Problem statement:
Return the data below unaltered, but strip out the pictures.

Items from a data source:
== Segment start ==
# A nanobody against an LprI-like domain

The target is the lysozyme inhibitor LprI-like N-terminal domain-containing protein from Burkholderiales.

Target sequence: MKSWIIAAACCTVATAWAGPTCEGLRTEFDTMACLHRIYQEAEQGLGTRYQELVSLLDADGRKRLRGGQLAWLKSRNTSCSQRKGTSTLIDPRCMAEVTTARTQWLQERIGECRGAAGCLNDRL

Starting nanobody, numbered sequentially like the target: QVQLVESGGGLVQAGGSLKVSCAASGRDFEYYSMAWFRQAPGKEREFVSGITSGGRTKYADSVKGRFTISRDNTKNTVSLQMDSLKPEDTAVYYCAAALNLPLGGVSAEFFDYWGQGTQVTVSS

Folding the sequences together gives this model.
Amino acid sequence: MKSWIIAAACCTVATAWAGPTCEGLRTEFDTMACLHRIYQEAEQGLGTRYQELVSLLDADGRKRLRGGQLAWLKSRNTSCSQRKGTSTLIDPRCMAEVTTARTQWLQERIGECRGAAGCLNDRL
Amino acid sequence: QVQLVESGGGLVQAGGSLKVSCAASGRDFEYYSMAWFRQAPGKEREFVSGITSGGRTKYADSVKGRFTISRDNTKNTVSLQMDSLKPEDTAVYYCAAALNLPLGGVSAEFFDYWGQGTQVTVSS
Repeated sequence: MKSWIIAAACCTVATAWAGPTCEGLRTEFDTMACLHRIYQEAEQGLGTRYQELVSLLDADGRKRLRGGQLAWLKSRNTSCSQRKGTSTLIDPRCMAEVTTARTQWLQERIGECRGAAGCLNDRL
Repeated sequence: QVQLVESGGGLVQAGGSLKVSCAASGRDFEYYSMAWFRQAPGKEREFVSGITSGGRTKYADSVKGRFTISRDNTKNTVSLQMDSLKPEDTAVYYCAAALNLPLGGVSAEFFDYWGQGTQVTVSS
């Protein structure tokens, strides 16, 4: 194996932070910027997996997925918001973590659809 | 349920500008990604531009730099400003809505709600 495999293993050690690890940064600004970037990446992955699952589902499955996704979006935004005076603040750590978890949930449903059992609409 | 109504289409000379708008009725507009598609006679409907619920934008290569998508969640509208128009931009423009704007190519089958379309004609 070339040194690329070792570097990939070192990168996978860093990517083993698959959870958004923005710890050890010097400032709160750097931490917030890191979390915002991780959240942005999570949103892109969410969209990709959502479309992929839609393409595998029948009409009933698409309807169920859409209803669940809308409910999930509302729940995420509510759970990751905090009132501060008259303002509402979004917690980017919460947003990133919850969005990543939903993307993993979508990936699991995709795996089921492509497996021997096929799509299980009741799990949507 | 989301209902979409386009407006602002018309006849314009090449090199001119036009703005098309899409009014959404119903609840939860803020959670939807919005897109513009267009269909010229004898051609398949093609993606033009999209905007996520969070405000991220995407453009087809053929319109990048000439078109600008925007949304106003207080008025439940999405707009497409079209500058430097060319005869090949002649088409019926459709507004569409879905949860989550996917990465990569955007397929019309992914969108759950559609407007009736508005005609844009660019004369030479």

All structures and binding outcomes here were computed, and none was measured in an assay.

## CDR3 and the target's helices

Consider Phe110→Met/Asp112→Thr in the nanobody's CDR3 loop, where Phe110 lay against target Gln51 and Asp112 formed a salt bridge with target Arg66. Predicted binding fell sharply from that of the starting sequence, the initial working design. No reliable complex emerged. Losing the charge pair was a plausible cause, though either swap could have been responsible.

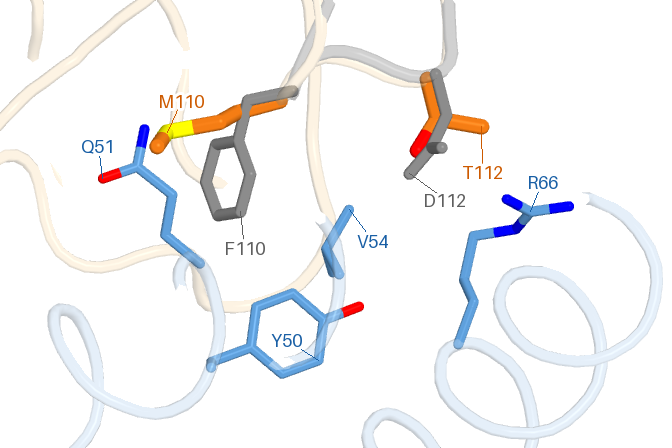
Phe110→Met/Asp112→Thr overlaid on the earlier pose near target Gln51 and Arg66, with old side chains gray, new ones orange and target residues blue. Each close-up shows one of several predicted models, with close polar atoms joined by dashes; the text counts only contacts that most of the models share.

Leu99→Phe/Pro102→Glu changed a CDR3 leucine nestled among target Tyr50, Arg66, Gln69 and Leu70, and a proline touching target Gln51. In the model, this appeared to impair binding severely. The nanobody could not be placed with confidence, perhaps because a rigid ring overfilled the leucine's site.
== Segment end ==
Response below:
# A nanobody against an LprI-like domain

The target is the lysozyme inhibitor LprI-like N-terminal domain-containing protein from Burkholderiales.

Target sequence: MKSWIIAAACCTVATAWAGPTCEGLRTEFDTMACLHRIYQEAEQGLGTRYQELVSLLDADGRKRLRGGQLAWLKSRNTSCSQRKGTSTLIDPRCMAEVTTARTQWLQERIGECRGAAGCLNDRL

Starting nanobody, numbered sequentially like the target: QVQLVESGGGLVQAGGSLKVSCAASGRDFEYYSMAWFRQAPGKEREFVSGITSGGRTKYADSVKGRFTISRDNTKNTVSLQMDSLKPEDTAVYYCAAALNLPLGGVSAEFFDYWGQGTQVTVSS

Folding the sequences together gives this model.
Amino acid sequence: MKSWIIAAACCTVATAWAGPTCEGLRTEFDTMACLHRIYQEAEQGLGTRYQELVSLLDADGRKRLRGGQLAWLKSRNTSCSQRKGTSTLIDPRCMAEVTTARTQWLQERIGECRGAAGCLNDRL
Amino acid sequence: QVQLVESGGGLVQAGGSLKVSCAASGRDFEYYSMAWFRQAPGKEREFVSGITSGGRTKYADSVKGRFTISRDNTKNTVSLQMDSLKPEDTAVYYCAAALNLPLGGVSAEFFDYWGQGTQVTVSS
Repeated sequence: MKSWIIAAACCTVATAWAGPTCEGLRTEFDTMACLHRIYQEAEQGLGTRYQELVSLLDADGRKRLRGGQLAWLKSRNTSCSQRKGTSTLIDPRCMAEVTTARTQWLQERIGECRGAAGCLNDRL
Repeated sequence: QVQLVESGGGLVQAGGSLKVSCAASGRDFEYYSMAWFRQAPGKEREFVSGITSGGRTKYADSVKGRFTISRDNTKNTVSLQMDSLKPEDTAVYYCAAALNLPLGGVSAEFFDYWGQGTQVTVSS
């Protein structure tokens, strides 16, 4: 194996932070910027997996997925918001973590659809 | 349920500008990604531009730099400003809505709600 495999293993050690690890940064600004970037990446992955699952589902499955996704979006935004005076603040750590978890949930449903059992609409 | 109504289409000379708008009725507009598609006679409907619920934008290569998508969640509208128009931009423009704007190519089958379309004609 070339040194690329070792570097990939070192990168996978860093990517083993698959959870958004923005710890050890010097400032709160750097931490917030890191979390915002991780959240942005999570949103892109969410969209990709959502479309992929839609393409595998029948009409009933698409309807169920859409209803669940809308409910999930509302729940995420509510759970990751905090009132501060008259303002509402979004917690980017919460947003990133919850969005990543939903993307993993979508990936699991995709795996089921492509497996021997096929799509299980009741799990949507 | 989301209902979409386009407006602002018309006849314009090449090199001119036009703005098309899409009014959404119903609840939860803020959670939807919005897109513009267009269909010229004898051609398949093609993606033009999209905007996520969070405000991220995407453009087809053929319109990048000439078109600008925007949304106003207080008025439940999405707009497409079209500058430097060319005869090949002649088409019926459709507004569409879905949860989550996917990465990569955007397929019309992914969108759950559609407007009736508005005609844009660019004369030479």

All structures and binding outcomes here were computed, and none was measured in an assay.

## CDR3 and the target's helices

Consider Phe110→Met/Asp112→Thr in the nanobody's CDR3 loop, where Phe110 lay against target Gln51 and Asp112 formed a salt bridge with target Arg66. Predicted binding fell sharply from that of the starting sequence, the initial working design. No reliable complex emerged. Losing the charge pair was a plausible cause, though either swap could have been responsible.

Phe110→Met/Asp112→Thr overlaid on the earlier pose near target Gln51 and Arg66, with old side chains gray, new ones orange and target residues blue. Each close-up shows one of several predicted models, with close polar atoms joined by dashes; the text counts only contacts that most of the models share.

Leu99→Phe/Pro102→Glu changed a CDR3 leucine nestled among target Tyr50, Arg66, Gln69 and Leu70, and a proline touching target Gln51. In the model, this appeared to impair binding severely. The nanobody could not be placed with confidence, perhaps because a rigid ring overfilled the leucine's site.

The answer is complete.